About this exercise
Isolate every line in the records below with "which" in it.

Dataset entries
◇ ◇ ◇ ◇ ◇ ◇ ◇

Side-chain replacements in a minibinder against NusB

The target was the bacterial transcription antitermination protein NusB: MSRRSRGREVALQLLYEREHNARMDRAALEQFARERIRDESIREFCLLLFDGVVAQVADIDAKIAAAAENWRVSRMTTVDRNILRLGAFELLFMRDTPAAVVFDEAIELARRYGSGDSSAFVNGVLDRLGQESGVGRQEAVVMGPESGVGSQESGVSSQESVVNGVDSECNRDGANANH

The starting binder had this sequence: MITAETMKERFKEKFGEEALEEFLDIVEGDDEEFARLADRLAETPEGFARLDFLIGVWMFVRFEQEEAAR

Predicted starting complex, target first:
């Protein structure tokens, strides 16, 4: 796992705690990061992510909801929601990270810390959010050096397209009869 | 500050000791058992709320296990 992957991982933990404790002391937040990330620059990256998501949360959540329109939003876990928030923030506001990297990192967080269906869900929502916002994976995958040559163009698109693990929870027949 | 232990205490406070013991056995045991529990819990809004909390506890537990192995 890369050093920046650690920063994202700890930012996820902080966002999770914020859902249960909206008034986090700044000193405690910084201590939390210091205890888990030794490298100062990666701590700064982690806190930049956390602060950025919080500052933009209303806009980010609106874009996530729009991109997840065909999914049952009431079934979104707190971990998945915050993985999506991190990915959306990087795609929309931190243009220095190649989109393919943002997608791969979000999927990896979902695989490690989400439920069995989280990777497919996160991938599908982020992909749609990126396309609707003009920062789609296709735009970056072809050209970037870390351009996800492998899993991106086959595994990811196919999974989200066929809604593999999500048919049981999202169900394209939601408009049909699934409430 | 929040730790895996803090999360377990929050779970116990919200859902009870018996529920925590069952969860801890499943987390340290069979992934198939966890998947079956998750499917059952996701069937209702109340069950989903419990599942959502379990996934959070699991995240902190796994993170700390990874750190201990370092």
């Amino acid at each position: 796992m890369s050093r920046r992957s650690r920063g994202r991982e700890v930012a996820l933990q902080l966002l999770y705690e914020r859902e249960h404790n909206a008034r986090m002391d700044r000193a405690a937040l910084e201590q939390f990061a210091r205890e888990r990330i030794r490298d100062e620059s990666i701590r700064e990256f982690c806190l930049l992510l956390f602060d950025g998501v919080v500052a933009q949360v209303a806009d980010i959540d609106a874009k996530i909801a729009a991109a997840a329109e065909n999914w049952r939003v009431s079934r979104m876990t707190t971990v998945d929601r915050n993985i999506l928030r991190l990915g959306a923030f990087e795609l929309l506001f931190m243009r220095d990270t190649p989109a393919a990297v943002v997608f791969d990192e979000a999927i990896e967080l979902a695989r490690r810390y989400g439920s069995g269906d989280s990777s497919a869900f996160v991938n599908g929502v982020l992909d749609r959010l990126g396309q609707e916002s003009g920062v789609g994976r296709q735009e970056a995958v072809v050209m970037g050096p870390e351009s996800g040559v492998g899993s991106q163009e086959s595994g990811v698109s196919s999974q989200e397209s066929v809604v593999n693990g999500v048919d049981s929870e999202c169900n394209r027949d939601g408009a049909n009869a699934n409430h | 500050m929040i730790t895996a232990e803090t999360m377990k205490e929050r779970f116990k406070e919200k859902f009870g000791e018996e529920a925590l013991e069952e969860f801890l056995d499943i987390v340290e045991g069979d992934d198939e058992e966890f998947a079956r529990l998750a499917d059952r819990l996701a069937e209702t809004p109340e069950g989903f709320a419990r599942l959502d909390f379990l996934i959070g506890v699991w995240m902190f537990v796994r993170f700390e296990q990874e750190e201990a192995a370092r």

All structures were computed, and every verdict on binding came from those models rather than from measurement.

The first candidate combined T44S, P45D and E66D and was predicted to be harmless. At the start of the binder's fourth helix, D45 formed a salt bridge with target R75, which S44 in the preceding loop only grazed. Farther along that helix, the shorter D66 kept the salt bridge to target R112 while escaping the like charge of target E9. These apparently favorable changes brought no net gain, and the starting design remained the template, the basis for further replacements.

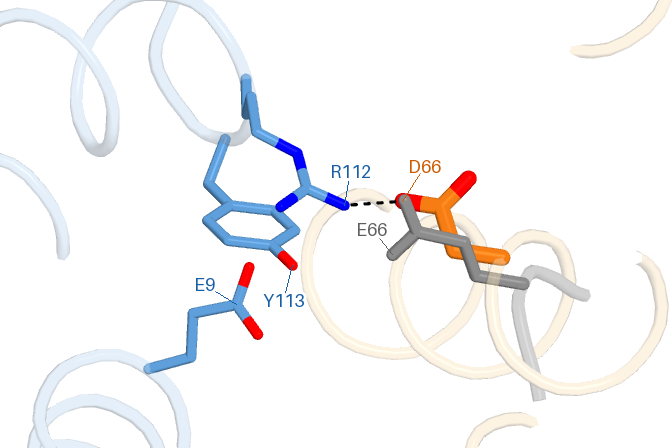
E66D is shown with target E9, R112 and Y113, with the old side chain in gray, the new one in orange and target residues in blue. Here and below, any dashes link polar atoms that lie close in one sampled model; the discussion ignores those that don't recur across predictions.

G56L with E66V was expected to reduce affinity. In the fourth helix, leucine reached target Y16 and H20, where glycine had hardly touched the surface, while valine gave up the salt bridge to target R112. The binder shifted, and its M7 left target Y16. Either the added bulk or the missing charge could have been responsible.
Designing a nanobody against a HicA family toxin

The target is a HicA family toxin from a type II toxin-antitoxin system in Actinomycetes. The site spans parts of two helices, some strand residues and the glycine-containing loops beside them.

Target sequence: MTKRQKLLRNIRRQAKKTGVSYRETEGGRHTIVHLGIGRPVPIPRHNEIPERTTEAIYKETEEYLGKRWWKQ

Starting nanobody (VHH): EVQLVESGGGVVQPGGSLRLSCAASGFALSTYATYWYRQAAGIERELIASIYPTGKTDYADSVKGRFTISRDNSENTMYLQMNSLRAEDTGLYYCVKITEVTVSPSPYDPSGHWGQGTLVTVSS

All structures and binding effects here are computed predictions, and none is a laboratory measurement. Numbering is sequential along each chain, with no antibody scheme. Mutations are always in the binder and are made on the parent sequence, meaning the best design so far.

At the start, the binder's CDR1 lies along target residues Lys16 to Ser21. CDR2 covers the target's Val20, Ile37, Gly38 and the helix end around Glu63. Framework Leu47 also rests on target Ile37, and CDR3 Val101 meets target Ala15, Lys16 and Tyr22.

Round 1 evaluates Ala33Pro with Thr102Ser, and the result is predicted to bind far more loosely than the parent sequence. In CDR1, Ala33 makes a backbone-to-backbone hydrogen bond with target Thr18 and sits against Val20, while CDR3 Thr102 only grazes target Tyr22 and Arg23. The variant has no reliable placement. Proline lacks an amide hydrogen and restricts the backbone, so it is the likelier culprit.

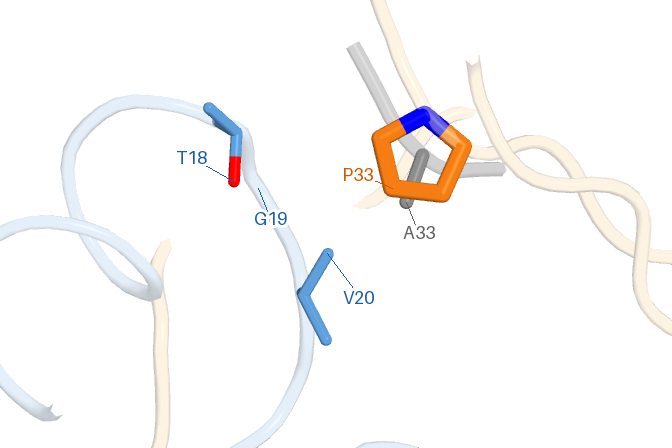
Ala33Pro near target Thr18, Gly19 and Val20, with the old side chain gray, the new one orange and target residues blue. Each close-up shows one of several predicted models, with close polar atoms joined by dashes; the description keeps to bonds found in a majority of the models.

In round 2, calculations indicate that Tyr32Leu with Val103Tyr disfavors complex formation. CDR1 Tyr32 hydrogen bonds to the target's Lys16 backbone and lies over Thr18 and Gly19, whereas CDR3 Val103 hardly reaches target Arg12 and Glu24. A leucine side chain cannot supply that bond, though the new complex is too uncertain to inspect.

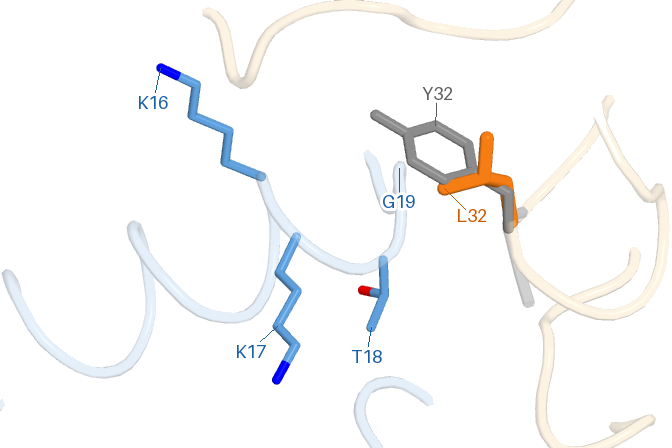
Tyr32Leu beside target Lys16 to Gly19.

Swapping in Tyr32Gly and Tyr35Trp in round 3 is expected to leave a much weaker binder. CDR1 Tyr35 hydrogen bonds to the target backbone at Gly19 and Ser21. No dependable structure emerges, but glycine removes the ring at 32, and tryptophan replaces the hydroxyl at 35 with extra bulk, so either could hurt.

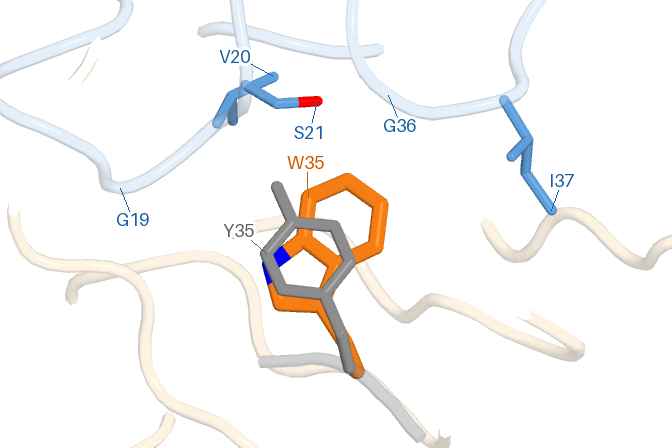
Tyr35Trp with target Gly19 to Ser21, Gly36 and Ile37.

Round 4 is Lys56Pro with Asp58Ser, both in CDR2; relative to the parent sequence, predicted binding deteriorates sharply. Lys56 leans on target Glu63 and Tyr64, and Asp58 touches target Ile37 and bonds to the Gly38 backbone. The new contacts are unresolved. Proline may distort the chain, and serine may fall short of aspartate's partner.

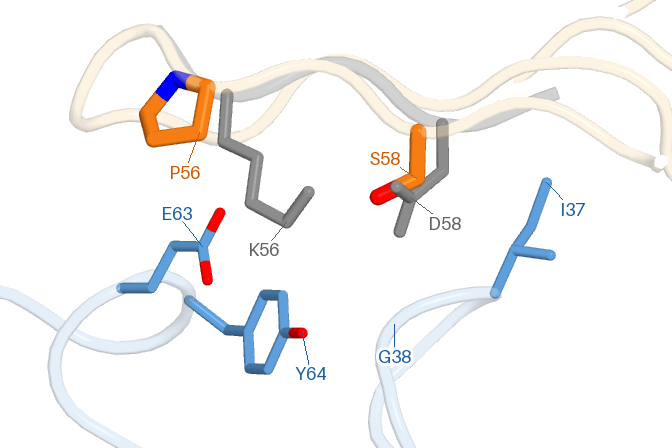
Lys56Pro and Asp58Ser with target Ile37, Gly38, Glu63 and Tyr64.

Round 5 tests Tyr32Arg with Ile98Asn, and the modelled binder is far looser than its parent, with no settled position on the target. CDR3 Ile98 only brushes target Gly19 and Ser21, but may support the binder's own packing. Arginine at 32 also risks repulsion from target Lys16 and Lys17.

◇ ◇ ◇ ◇ ◇ ◇ ◇

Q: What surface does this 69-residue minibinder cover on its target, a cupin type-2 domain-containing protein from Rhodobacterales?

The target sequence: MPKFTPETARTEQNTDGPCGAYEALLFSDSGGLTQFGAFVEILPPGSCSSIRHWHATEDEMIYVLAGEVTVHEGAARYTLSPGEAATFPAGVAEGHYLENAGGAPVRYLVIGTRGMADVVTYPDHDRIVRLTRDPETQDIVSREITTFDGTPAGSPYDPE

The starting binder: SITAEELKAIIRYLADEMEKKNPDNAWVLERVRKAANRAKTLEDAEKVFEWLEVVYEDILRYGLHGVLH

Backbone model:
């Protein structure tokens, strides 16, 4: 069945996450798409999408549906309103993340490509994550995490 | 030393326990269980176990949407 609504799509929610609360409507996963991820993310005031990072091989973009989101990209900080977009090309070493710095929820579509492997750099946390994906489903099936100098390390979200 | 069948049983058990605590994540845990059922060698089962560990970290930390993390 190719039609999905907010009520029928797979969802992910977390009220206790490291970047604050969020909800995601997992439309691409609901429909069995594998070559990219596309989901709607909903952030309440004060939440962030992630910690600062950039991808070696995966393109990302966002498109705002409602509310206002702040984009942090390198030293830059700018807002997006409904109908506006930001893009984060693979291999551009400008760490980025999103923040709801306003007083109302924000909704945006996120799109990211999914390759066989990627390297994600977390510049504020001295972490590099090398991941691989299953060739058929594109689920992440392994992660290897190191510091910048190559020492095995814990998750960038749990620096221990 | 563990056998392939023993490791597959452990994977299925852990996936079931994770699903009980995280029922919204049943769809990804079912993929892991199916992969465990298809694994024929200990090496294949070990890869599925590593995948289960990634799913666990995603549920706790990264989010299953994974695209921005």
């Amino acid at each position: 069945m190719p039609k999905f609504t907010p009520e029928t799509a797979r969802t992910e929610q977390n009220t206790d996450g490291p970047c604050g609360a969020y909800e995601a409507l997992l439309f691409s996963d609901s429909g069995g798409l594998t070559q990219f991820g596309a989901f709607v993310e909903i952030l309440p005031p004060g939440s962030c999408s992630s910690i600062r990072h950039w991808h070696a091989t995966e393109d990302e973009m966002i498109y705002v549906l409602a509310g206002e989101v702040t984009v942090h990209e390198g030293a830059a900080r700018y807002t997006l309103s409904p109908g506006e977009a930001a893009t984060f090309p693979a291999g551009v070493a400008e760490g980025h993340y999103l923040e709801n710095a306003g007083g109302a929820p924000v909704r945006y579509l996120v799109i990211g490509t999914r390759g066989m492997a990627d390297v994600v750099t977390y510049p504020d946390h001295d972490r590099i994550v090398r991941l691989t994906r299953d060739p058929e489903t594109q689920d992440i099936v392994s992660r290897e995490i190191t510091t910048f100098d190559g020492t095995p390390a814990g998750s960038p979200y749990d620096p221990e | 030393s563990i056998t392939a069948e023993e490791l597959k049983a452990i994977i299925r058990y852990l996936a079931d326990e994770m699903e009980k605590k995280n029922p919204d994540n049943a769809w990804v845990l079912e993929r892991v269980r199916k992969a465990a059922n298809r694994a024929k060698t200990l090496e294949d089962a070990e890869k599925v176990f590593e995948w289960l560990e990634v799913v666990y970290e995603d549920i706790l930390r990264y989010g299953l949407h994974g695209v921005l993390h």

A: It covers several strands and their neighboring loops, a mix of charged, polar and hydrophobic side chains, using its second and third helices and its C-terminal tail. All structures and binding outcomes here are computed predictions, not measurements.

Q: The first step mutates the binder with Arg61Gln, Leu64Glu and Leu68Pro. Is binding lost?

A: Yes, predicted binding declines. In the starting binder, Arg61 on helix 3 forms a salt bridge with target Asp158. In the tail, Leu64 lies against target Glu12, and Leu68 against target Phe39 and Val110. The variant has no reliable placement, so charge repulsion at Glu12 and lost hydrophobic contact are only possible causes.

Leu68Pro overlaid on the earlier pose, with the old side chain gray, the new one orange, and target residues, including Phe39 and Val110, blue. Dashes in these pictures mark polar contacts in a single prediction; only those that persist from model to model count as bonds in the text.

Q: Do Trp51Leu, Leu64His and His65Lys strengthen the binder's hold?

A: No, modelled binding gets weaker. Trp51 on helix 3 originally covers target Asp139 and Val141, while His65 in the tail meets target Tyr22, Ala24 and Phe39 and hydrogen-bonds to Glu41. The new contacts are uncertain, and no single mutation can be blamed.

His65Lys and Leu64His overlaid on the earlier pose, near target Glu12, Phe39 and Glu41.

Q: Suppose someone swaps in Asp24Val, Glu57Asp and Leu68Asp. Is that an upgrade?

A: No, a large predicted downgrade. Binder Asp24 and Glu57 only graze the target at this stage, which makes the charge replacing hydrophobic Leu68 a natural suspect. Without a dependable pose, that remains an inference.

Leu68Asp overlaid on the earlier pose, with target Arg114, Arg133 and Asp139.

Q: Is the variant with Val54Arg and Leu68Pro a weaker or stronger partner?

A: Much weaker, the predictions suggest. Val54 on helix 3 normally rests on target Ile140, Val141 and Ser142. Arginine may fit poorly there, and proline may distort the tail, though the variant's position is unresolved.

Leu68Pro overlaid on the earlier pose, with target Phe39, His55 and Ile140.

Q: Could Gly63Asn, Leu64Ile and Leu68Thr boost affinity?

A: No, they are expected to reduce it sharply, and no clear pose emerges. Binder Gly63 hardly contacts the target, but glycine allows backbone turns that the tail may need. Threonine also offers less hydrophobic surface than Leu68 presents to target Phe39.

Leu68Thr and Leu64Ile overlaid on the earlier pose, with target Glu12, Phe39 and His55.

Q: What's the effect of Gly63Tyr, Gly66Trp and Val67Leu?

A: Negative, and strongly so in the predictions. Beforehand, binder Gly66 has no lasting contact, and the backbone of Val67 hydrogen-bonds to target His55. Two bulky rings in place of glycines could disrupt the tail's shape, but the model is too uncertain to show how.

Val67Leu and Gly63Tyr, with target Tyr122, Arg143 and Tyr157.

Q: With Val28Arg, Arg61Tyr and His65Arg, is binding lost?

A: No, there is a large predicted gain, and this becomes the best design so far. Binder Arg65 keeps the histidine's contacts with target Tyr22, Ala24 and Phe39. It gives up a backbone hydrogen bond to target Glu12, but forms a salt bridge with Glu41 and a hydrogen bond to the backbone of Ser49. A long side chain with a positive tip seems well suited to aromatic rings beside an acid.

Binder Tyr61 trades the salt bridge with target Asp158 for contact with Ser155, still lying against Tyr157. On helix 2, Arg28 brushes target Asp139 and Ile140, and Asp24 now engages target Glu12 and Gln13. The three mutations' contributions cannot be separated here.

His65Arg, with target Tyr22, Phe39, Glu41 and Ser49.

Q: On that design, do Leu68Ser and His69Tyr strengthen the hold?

◇ ◇ ◇ ◇ ◇ ◇ ◇

Response box
The first candidate combined T44S, P45D and E66D and was predicted to be harmless. At the start of the binder's fourth helix, D45 formed a salt bridge with target R75, which S44 in the preceding loop only grazed. Farther along that helix, the shorter D66 kept the salt bridge to target R112 while escaping the like charge of target E9. These apparently favorable changes brought no net gain, and the starting design remained the template, the basis for further replacements.
A: No, a large predicted downgrade. Binder Asp24 and Glu57 only graze the target at this stage, which makes the charge replacing hydrophobic Leu68 a natural suspect. Without a dependable pose, that remains an inference.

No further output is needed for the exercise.